The prohibition removing procedure shown in FIG. 4 intended to finish the conduction prohibiting process may be omitted. Specifically, even if a period when conduction is prohibited exceeds the specified period of time, a prohibition on conduction through the cutoff valve 45 is not required to be removed. In this case, after the conduction is prohibited once, the prohibition on the conduction may be removed during maintenance.

The technical idea of prohibiting conduction through the cutoff valve based on a conduction history of the open driving current can be applied widely to fuel supply devices including the cutoff valve. For a similar reason, a combination of fuel types to be supplied to a bi-fuel internal combustion engine by a fuel supply device is not limited to a combination of CNG and gasoline.

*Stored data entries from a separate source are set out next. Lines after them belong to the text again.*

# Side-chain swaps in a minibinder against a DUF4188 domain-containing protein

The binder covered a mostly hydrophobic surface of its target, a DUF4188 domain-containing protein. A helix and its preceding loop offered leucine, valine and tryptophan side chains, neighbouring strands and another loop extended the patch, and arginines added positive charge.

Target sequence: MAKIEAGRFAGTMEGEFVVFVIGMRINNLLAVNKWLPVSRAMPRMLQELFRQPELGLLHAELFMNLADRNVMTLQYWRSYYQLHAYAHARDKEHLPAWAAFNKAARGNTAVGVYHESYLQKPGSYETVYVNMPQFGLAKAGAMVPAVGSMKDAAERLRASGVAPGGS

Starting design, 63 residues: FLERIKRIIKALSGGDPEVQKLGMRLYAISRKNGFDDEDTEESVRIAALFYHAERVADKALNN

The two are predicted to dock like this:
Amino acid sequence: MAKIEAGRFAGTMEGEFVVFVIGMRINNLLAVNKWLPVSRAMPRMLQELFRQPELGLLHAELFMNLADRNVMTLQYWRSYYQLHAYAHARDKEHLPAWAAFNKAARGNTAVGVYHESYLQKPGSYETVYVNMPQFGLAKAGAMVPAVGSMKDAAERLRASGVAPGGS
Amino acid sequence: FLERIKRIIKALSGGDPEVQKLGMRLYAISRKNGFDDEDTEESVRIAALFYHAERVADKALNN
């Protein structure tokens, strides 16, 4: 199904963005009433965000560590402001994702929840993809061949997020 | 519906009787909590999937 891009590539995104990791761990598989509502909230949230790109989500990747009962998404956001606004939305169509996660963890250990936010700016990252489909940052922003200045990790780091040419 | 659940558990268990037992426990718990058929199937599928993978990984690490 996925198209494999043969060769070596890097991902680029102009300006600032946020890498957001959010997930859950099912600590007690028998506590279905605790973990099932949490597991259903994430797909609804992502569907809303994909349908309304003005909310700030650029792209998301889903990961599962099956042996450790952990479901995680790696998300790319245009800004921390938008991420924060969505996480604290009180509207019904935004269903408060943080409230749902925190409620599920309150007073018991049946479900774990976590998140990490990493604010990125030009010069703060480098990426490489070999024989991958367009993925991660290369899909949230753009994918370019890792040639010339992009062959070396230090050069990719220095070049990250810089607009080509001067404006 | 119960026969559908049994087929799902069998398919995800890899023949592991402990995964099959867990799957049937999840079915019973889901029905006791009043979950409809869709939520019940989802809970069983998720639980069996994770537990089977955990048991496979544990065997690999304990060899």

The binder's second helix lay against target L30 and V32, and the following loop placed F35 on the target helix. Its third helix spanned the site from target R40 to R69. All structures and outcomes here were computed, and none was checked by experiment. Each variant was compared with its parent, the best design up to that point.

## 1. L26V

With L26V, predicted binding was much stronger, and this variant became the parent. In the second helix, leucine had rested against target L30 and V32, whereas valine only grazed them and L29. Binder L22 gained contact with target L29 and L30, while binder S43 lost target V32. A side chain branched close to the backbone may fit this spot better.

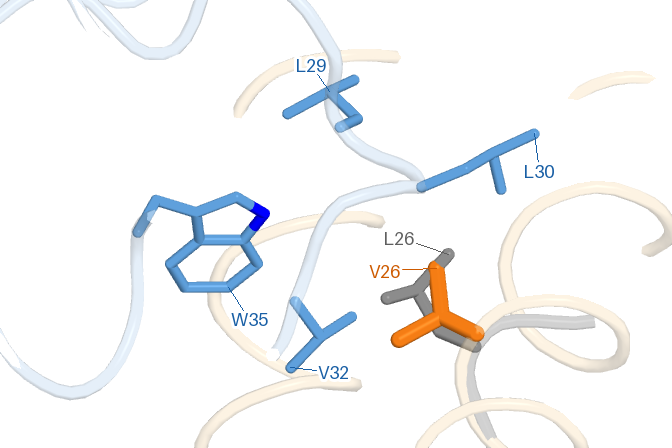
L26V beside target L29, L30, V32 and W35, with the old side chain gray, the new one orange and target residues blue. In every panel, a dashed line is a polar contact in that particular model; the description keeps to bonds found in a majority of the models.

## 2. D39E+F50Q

The aforementioned technical idea is further applicable to a fuel supply device that supplies fuel to an internal combustion engine that selects fuel from two or more types and uses the selected fuel.

Claims

1. A fuel supply device comprising:

a fuel tank;

a fuel supply path through which fuel stored in the fuel tank is supplied;

an electric-operated cutoff valve located in the fuel supply path and opened in response to conduction through the cut-off valve; and

a controller that controls conduction through the cutoff valve, the controller opening the cutoff valve by conducting an open driving current through the cutoff valve, the open driving current being larger than a holding current of holding the cutoff valve in an open state,

wherein the controller implements a process of prohibiting conduction through the cutoff valve based on a conduction history of the open driving current through the cutoff valve within a retroactive period.

2. The fuel supply device according to claim 1, wherein the controller starts the process of prohibiting conduction through the cutoff valve on condition that an integrated value of an open driving current conduction period of time within the retroactive period is an upper limit or more.

3. The fuel supply device according to claim 1, wherein the controller starts the process of prohibiting conduction through the cutoff valve on condition that a conduction frequency of the open driving current within the retroactive period is an upper limit frequency of more.

4. The fuel supply device according to claim 1, wherein the controller finishes the process of prohibiting conduction through the cutoff valve on condition that a period when conduction through the cutoff valve is prohibited has continued for a specified period of time or more.

5. The fuel supply device according to claim 1, wherein

the fuel supply device is capable of changing fuel to be used, and

while the process of prohibiting conduction through the cutoff valve is implemented, the controller prohibits making a shift to a mode of using fuel to be supplied through the fuel supply path where the cutoff valve is located while conduction through the cutoff valve is prohibited.